- Instructions to follow -
Your answer must be an exact copy of the entries below, with no pictures in it.

- Records to use -
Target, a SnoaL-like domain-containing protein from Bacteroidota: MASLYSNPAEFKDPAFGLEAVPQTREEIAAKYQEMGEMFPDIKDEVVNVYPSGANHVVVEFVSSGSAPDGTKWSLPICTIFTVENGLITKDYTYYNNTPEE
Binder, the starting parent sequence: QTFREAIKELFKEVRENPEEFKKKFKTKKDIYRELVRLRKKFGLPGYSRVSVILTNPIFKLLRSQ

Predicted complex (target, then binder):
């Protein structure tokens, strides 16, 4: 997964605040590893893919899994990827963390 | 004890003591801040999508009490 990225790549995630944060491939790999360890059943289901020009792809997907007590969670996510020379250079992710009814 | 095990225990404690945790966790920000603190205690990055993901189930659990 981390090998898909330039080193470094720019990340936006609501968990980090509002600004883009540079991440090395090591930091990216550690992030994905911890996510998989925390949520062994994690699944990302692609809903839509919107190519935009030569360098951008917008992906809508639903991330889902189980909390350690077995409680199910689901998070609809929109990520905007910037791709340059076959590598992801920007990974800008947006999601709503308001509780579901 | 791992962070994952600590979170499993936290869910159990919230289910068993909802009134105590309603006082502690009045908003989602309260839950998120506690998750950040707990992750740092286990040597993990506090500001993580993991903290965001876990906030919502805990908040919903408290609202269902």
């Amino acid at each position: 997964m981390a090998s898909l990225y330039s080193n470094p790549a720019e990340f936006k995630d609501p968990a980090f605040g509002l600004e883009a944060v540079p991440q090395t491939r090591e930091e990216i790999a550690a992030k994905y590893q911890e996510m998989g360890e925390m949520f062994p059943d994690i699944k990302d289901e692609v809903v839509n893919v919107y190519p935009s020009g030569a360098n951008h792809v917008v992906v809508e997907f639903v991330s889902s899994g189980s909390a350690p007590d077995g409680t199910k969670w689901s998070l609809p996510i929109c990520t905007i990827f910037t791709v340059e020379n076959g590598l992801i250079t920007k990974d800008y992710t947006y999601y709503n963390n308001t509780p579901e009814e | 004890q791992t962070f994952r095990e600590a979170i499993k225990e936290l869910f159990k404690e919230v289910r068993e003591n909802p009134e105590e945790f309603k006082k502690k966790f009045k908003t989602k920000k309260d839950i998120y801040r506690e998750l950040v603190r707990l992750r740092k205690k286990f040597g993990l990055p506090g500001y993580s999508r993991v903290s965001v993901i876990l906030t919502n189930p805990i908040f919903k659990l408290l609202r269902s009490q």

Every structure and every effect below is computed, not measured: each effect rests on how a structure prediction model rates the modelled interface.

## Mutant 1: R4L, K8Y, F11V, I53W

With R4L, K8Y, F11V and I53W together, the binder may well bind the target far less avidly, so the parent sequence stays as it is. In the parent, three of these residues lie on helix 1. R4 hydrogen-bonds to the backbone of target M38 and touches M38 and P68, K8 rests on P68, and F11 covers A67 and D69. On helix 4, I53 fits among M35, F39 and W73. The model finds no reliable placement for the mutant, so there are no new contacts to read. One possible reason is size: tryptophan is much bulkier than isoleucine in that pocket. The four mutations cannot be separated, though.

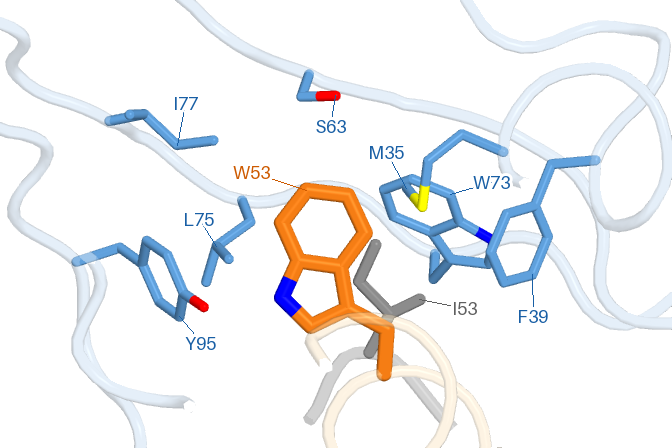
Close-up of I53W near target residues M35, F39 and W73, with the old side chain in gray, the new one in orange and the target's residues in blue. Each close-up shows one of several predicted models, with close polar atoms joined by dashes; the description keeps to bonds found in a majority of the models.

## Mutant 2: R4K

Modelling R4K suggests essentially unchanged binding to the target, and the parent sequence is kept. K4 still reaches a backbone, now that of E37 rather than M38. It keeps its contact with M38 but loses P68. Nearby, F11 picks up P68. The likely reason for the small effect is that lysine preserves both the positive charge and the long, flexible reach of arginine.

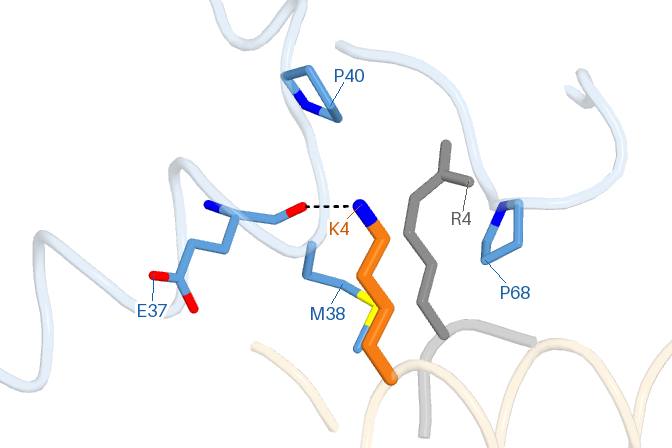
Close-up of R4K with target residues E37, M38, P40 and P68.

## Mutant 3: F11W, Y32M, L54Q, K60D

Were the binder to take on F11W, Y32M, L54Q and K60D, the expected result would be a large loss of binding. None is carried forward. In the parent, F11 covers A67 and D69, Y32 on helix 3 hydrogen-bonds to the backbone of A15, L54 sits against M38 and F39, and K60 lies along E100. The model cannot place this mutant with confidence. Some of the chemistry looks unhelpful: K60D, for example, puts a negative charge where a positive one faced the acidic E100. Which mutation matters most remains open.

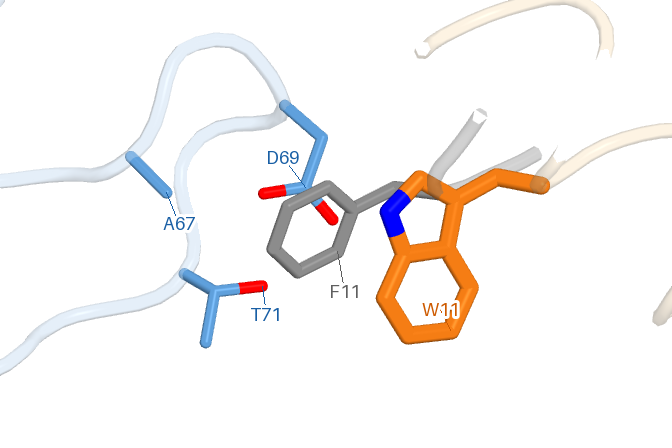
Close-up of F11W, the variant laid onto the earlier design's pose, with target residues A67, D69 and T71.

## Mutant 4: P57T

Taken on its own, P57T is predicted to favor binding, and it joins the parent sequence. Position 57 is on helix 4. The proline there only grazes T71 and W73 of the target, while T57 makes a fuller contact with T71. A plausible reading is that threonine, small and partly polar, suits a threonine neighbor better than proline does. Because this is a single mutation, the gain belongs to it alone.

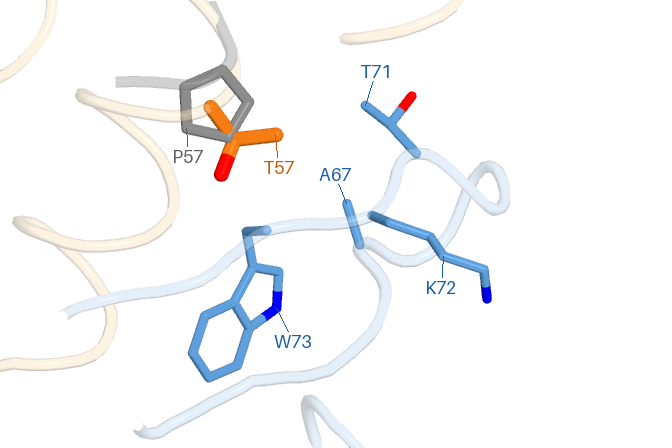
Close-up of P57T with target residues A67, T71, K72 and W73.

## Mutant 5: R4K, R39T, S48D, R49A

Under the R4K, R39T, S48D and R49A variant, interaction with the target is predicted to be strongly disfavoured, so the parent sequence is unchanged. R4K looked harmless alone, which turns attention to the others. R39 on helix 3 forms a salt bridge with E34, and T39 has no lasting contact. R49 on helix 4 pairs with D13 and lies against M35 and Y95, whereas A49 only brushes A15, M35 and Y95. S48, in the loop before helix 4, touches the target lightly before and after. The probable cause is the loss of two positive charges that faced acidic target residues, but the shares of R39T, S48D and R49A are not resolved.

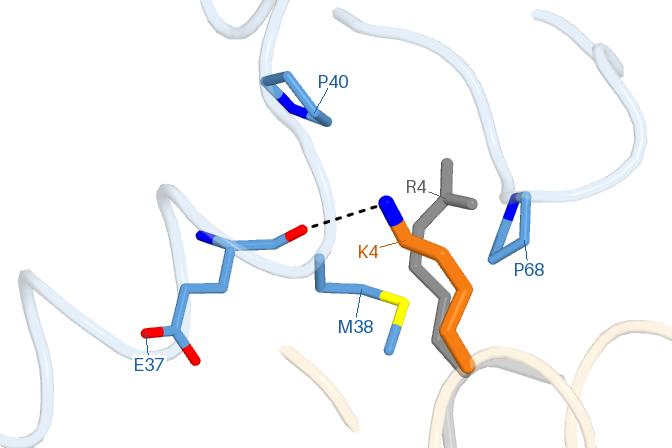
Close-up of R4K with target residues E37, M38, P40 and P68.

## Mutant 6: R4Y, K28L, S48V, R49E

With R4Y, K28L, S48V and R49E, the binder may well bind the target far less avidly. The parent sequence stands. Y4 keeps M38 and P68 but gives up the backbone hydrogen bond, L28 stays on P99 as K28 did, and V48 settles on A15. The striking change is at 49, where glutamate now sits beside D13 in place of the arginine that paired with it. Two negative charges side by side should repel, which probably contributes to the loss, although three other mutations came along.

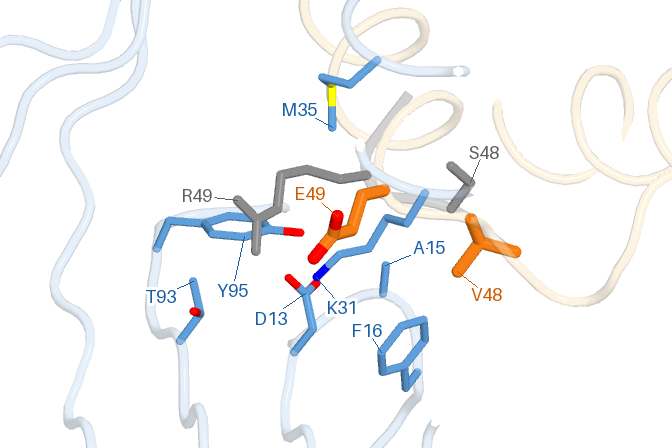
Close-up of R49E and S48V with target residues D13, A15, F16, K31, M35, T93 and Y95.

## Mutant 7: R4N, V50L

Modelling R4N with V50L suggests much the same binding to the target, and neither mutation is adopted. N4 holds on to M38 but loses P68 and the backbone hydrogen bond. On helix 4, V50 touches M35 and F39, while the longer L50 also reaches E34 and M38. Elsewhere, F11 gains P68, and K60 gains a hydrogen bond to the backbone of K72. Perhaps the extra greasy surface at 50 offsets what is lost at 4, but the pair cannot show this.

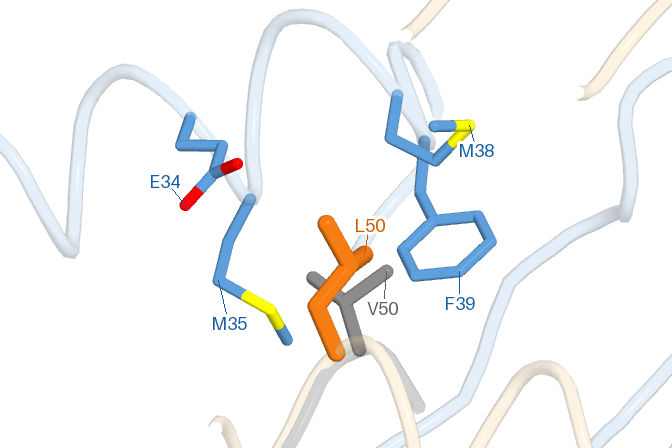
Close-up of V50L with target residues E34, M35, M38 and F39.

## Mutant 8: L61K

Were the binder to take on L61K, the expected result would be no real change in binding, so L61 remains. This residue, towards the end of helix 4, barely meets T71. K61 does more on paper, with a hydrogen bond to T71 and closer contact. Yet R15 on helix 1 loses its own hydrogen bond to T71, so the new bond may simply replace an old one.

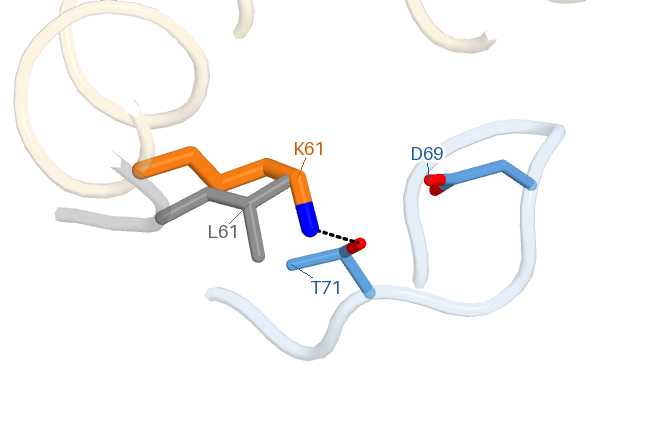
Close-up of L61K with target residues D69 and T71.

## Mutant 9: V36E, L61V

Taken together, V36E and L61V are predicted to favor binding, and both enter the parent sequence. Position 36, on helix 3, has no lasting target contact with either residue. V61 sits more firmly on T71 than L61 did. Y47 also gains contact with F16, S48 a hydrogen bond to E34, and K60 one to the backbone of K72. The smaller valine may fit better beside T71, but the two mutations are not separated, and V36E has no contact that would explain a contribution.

- Worked solution -
Target, a SnoaL-like domain-containing protein from Bacteroidota: MASLYSNPAEFKDPAFGLEAVPQTREEIAAKYQEMGEMFPDIKDEVVNVYPSGANHVVVEFVSSGSAPDGTKWSLPICTIFTVENGLITKDYTYYNNTPEE
Binder, the starting parent sequence: QTFREAIKELFKEVRENPEEFKKKFKTKKDIYRELVRLRKKFGLPGYSRVSVILTNPIFKLLRSQ

Predicted complex (target, then binder):
């Protein structure tokens, strides 16, 4: 997964605040590893893919899994990827963390 | 004890003591801040999508009490 990225790549995630944060491939790999360890059943289901020009792809997907007590969670996510020379250079992710009814 | 095990225990404690945790966790920000603190205690990055993901189930659990 981390090998898909330039080193470094720019990340936006609501968990980090509002600004883009540079991440090395090591930091990216550690992030994905911890996510998989925390949520062994994690699944990302692609809903839509919107190519935009030569360098951008917008992906809508639903991330889902189980909390350690077995409680199910689901998070609809929109990520905007910037791709340059076959590598992801920007990974800008947006999601709503308001509780579901 | 791992962070994952600590979170499993936290869910159990919230289910068993909802009134105590309603006082502690009045908003989602309260839950998120506690998750950040707990992750740092286990040597993990506090500001993580993991903290965001876990906030919502805990908040919903408290609202269902």
């Amino acid at each position: 997964m981390a090998s898909l990225y330039s080193n470094p790549a720019e990340f936006k995630d609501p968990a980090f605040g509002l600004e883009a944060v540079p991440q090395t491939r090591e930091e990216i790999a550690a992030k994905y590893q911890e996510m998989g360890e925390m949520f062994p059943d994690i699944k990302d289901e692609v809903v839509n893919v919107y190519p935009s020009g030569a360098n951008h792809v917008v992906v809508e997907f639903v991330s889902s899994g189980s909390a350690p007590d077995g409680t199910k969670w689901s998070l609809p996510i929109c990520t905007i990827f910037t791709v340059e020379n076959g590598l992801i250079t920007k990974d800008y992710t947006y999601y709503n963390n308001t509780p579901e009814e | 004890q791992t962070f994952r095990e600590a979170i499993k225990e936290l869910f159990k404690e919230v289910r068993e003591n909802p009134e105590e945790f309603k006082k502690k966790f009045k908003t989602k920000k309260d839950i998120y801040r506690e998750l950040v603190r707990l992750r740092k205690k286990f040597g993990l990055p506090g500001y993580s999508r993991v903290s965001v993901i876990l906030t919502n189930p805990i908040f919903k659990l408290l609202r269902s009490q």

Every structure and every effect below is computed, not measured: each effect rests on how a structure prediction model rates the modelled interface.

## Mutant 1: R4L, K8Y, F11V, I53W

With R4L, K8Y, F11V and I53W together, the binder may well bind the target far less avidly, so the parent sequence stays as it is. In the parent, three of these residues lie on helix 1. R4 hydrogen-bonds to the backbone of target M38 and touches M38 and P68, K8 rests on P68, and F11 covers A67 and D69. On helix 4, I53 fits among M35, F39 and W73. The model finds no reliable placement for the mutant, so there are no new contacts to read. One possible reason is size: tryptophan is much bulkier than isoleucine in that pocket. The four mutations cannot be separated, though.

Close-up of I53W near target residues M35, F39 and W73, with the old side chain in gray, the new one in orange and the target's residues in blue. Each close-up shows one of several predicted models, with close polar atoms joined by dashes; the description keeps to bonds found in a majority of the models.

## Mutant 2: R4K

Modelling R4K suggests essentially unchanged binding to the target, and the parent sequence is kept. K4 still reaches a backbone, now that of E37 rather than M38. It keeps its contact with M38 but loses P68. Nearby, F11 picks up P68. The likely reason for the small effect is that lysine preserves both the positive charge and the long, flexible reach of arginine.

Close-up of R4K with target residues E37, M38, P40 and P68.

## Mutant 3: F11W, Y32M, L54Q, K60D

Were the binder to take on F11W, Y32M, L54Q and K60D, the expected result would be a large loss of binding. None is carried forward. In the parent, F11 covers A67 and D69, Y32 on helix 3 hydrogen-bonds to the backbone of A15, L54 sits against M38 and F39, and K60 lies along E100. The model cannot place this mutant with confidence. Some of the chemistry looks unhelpful: K60D, for example, puts a negative charge where a positive one faced the acidic E100. Which mutation matters most remains open.

Close-up of F11W, the variant laid onto the earlier design's pose, with target residues A67, D69 and T71.

## Mutant 4: P57T

Taken on its own, P57T is predicted to favor binding, and it joins the parent sequence. Position 57 is on helix 4. The proline there only grazes T71 and W73 of the target, while T57 makes a fuller contact with T71. A plausible reading is that threonine, small and partly polar, suits a threonine neighbor better than proline does. Because this is a single mutation, the gain belongs to it alone.

Close-up of P57T with target residues A67, T71, K72 and W73.

## Mutant 5: R4K, R39T, S48D, R49A

Under the R4K, R39T, S48D and R49A variant, interaction with the target is predicted to be strongly disfavoured, so the parent sequence is unchanged. R4K looked harmless alone, which turns attention to the others. R39 on helix 3 forms a salt bridge with E34, and T39 has no lasting contact. R49 on helix 4 pairs with D13 and lies against M35 and Y95, whereas A49 only brushes A15, M35 and Y95. S48, in the loop before helix 4, touches the target lightly before and after. The probable cause is the loss of two positive charges that faced acidic target residues, but the shares of R39T, S48D and R49A are not resolved.

Close-up of R4K with target residues E37, M38, P40 and P68.

## Mutant 6: R4Y, K28L, S48V, R49E

With R4Y, K28L, S48V and R49E, the binder may well bind the target far less avidly. The parent sequence stands. Y4 keeps M38 and P68 but gives up the backbone hydrogen bond, L28 stays on P99 as K28 did, and V48 settles on A15. The striking change is at 49, where glutamate now sits beside D13 in place of the arginine that paired with it. Two negative charges side by side should repel, which probably contributes to the loss, although three other mutations came along.

Close-up of R49E and S48V with target residues D13, A15, F16, K31, M35, T93 and Y95.

## Mutant 7: R4N, V50L

Modelling R4N with V50L suggests much the same binding to the target, and neither mutation is adopted. N4 holds on to M38 but loses P68 and the backbone hydrogen bond. On helix 4, V50 touches M35 and F39, while the longer L50 also reaches E34 and M38. Elsewhere, F11 gains P68, and K60 gains a hydrogen bond to the backbone of K72. Perhaps the extra greasy surface at 50 offsets what is lost at 4, but the pair cannot show this.

Close-up of V50L with target residues E34, M35, M38 and F39.

## Mutant 8: L61K

Were the binder to take on L61K, the expected result would be no real change in binding, so L61 remains. This residue, towards the end of helix 4, barely meets T71. K61 does more on paper, with a hydrogen bond to T71 and closer contact. Yet R15 on helix 1 loses its own hydrogen bond to T71, so the new bond may simply replace an old one.

Close-up of L61K with target residues D69 and T71.

## Mutant 9: V36E, L61V

Taken together, V36E and L61V are predicted to favor binding, and both enter the parent sequence. Position 36, on helix 3, has no lasting target contact with either residue. V61 sits more firmly on T71 than L61 did. Y47 also gains contact with F16, S48 a hydrogen bond to E34, and K60 one to the backbone of K72. The smaller valine may fit better beside T71, but the two mutations are not separated, and V36E has no contact that would explain a contribution.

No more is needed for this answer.